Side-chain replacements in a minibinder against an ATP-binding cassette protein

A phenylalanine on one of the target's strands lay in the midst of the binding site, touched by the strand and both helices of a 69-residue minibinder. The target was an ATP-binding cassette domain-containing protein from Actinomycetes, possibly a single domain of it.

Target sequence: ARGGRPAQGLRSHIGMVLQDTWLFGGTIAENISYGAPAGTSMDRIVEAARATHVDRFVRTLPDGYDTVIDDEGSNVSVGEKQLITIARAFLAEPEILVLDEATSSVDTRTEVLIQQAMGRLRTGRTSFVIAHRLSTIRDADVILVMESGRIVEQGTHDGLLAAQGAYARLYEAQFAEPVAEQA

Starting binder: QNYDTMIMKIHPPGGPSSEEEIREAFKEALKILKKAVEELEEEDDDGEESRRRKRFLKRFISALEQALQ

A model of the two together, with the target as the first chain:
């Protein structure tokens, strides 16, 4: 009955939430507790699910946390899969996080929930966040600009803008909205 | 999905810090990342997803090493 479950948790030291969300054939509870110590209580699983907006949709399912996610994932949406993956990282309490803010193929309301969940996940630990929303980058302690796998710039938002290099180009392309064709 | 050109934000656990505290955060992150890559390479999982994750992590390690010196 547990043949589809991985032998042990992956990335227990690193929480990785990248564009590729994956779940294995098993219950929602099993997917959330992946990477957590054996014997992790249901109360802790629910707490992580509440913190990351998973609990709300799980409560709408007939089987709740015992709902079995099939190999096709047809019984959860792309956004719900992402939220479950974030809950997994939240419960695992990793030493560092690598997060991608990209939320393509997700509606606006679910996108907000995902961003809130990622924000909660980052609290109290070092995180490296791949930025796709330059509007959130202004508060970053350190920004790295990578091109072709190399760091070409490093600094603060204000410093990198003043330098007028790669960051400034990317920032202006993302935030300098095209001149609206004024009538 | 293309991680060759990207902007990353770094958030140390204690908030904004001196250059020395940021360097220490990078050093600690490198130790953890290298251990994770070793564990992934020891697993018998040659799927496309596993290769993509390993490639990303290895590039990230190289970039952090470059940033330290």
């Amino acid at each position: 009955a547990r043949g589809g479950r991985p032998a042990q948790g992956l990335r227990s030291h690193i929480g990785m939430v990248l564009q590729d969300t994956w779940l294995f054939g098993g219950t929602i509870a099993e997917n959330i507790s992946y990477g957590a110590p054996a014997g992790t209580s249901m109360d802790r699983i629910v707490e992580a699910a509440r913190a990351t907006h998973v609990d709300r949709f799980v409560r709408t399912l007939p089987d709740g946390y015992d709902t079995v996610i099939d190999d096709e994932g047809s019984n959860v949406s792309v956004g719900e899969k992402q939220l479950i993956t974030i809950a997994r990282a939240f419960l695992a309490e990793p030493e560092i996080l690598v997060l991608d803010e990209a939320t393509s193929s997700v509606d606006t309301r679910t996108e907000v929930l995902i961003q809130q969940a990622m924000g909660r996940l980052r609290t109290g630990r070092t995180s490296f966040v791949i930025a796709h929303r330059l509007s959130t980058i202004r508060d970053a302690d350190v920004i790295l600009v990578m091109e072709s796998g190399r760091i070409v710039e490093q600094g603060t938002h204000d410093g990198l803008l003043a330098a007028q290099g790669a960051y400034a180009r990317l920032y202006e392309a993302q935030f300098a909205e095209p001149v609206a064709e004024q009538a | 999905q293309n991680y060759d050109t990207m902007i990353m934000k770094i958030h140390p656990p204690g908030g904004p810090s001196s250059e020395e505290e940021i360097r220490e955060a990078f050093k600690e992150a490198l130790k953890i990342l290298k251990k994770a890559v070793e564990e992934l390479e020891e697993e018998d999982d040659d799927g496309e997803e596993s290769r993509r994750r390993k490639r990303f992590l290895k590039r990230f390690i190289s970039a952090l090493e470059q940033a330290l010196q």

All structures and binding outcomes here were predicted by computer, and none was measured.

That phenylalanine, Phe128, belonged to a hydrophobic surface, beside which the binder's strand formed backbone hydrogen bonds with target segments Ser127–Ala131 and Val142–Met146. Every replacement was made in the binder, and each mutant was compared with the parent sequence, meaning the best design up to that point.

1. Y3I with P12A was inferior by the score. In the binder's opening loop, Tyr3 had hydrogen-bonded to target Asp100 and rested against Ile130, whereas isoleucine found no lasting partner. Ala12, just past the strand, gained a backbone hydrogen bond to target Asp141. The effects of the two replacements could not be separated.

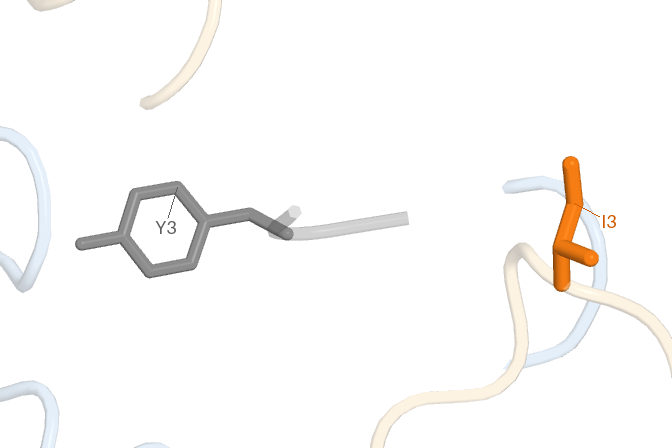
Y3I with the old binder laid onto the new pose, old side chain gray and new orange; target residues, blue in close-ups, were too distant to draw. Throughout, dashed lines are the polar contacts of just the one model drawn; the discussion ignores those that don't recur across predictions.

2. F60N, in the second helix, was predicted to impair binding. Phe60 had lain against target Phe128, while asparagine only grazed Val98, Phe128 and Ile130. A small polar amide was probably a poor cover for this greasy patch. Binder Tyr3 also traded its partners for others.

* _ABOUT THIS EXERCISE_
Write every record out again exactly; no pictures belong in the copy.

* _ANSWER BELOW_
Side-chain replacements in a minibinder against an ATP-binding cassette protein

A phenylalanine on one of the target's strands lay in the midst of the binding site, touched by the strand and both helices of a 69-residue minibinder. The target was an ATP-binding cassette domain-containing protein from Actinomycetes, possibly a single domain of it.

Target sequence: ARGGRPAQGLRSHIGMVLQDTWLFGGTIAENISYGAPAGTSMDRIVEAARATHVDRFVRTLPDGYDTVIDDEGSNVSVGEKQLITIARAFLAEPEILVLDEATSSVDTRTEVLIQQAMGRLRTGRTSFVIAHRLSTIRDADVILVMESGRIVEQGTHDGLLAAQGAYARLYEAQFAEPVAEQA

Starting binder: QNYDTMIMKIHPPGGPSSEEEIREAFKEALKILKKAVEELEEEDDDGEESRRRKRFLKRFISALEQALQ

A model of the two together, with the target as the first chain:
């Protein structure tokens, strides 16, 4: 009955939430507790699910946390899969996080929930966040600009803008909205 | 999905810090990342997803090493 479950948790030291969300054939509870110590209580699983907006949709399912996610994932949406993956990282309490803010193929309301969940996940630990929303980058302690796998710039938002290099180009392309064709 | 050109934000656990505290955060992150890559390479999982994750992590390690010196 547990043949589809991985032998042990992956990335227990690193929480990785990248564009590729994956779940294995098993219950929602099993997917959330992946990477957590054996014997992790249901109360802790629910707490992580509440913190990351998973609990709300799980409560709408007939089987709740015992709902079995099939190999096709047809019984959860792309956004719900992402939220479950974030809950997994939240419960695992990793030493560092690598997060991608990209939320393509997700509606606006679910996108907000995902961003809130990622924000909660980052609290109290070092995180490296791949930025796709330059509007959130202004508060970053350190920004790295990578091109072709190399760091070409490093600094603060204000410093990198003043330098007028790669960051400034990317920032202006993302935030300098095209001149609206004024009538 | 293309991680060759990207902007990353770094958030140390204690908030904004001196250059020395940021360097220490990078050093600690490198130790953890290298251990994770070793564990992934020891697993018998040659799927496309596993290769993509390993490639990303290895590039990230190289970039952090470059940033330290």
């Amino acid at each position: 009955a547990r043949g589809g479950r991985p032998a042990q948790g992956l990335r227990s030291h690193i929480g990785m939430v990248l564009q590729d969300t994956w779940l294995f054939g098993g219950t929602i509870a099993e997917n959330i507790s992946y990477g957590a110590p054996a014997g992790t209580s249901m109360d802790r699983i629910v707490e992580a699910a509440r913190a990351t907006h998973v609990d709300r949709f799980v409560r709408t399912l007939p089987d709740g946390y015992d709902t079995v996610i099939d190999d096709e994932g047809s019984n959860v949406s792309v956004g719900e899969k992402q939220l479950i993956t974030i809950a997994r990282a939240f419960l695992a309490e990793p030493e560092i996080l690598v997060l991608d803010e990209a939320t393509s193929s997700v509606d606006t309301r679910t996108e907000v929930l995902i961003q809130q969940a990622m924000g909660r996940l980052r609290t109290g630990r070092t995180s490296f966040v791949i930025a796709h929303r330059l509007s959130t980058i202004r508060d970053a302690d350190v920004i790295l600009v990578m091109e072709s796998g190399r760091i070409v710039e490093q600094g603060t938002h204000d410093g990198l803008l003043a330098a007028q290099g790669a960051y400034a180009r990317l920032y202006e392309a993302q935030f300098a909205e095209p001149v609206a064709e004024q009538a | 999905q293309n991680y060759d050109t990207m902007i990353m934000k770094i958030h140390p656990p204690g908030g904004p810090s001196s250059e020395e505290e940021i360097r220490e955060a990078f050093k600690e992150a490198l130790k953890i990342l290298k251990k994770a890559v070793e564990e992934l390479e020891e697993e018998d999982d040659d799927g496309e997803e596993s290769r993509r994750r390993k490639r990303f992590l290895k590039r990230f390690i190289s970039a952090l090493e470059q940033a330290l010196q």

All structures and binding outcomes here were predicted by computer, and none was measured.

That phenylalanine, Phe128, belonged to a hydrophobic surface, beside which the binder's strand formed backbone hydrogen bonds with target segments Ser127–Ala131 and Val142–Met146. Every replacement was made in the binder, and each mutant was compared with the parent sequence, meaning the best design up to that point.

1. Y3I with P12A was inferior by the score. In the binder's opening loop, Tyr3 had hydrogen-bonded to target Asp100 and rested against Ile130, whereas isoleucine found no lasting partner. Ala12, just past the strand, gained a backbone hydrogen bond to target Asp141. The effects of the two replacements could not be separated.

Y3I with the old binder laid onto the new pose, old side chain gray and new orange; target residues, blue in close-ups, were too distant to draw. Throughout, dashed lines are the polar contacts of just the one model drawn; the discussion ignores those that don't recur across predictions.

2. F60N, in the second helix, was predicted to impair binding. Phe60 had lain against target Phe128, while asparagine only grazed Val98, Phe128 and Ile130. A small polar amide was probably a poor cover for this greasy patch. Binder Tyr3 also traded its partners for others.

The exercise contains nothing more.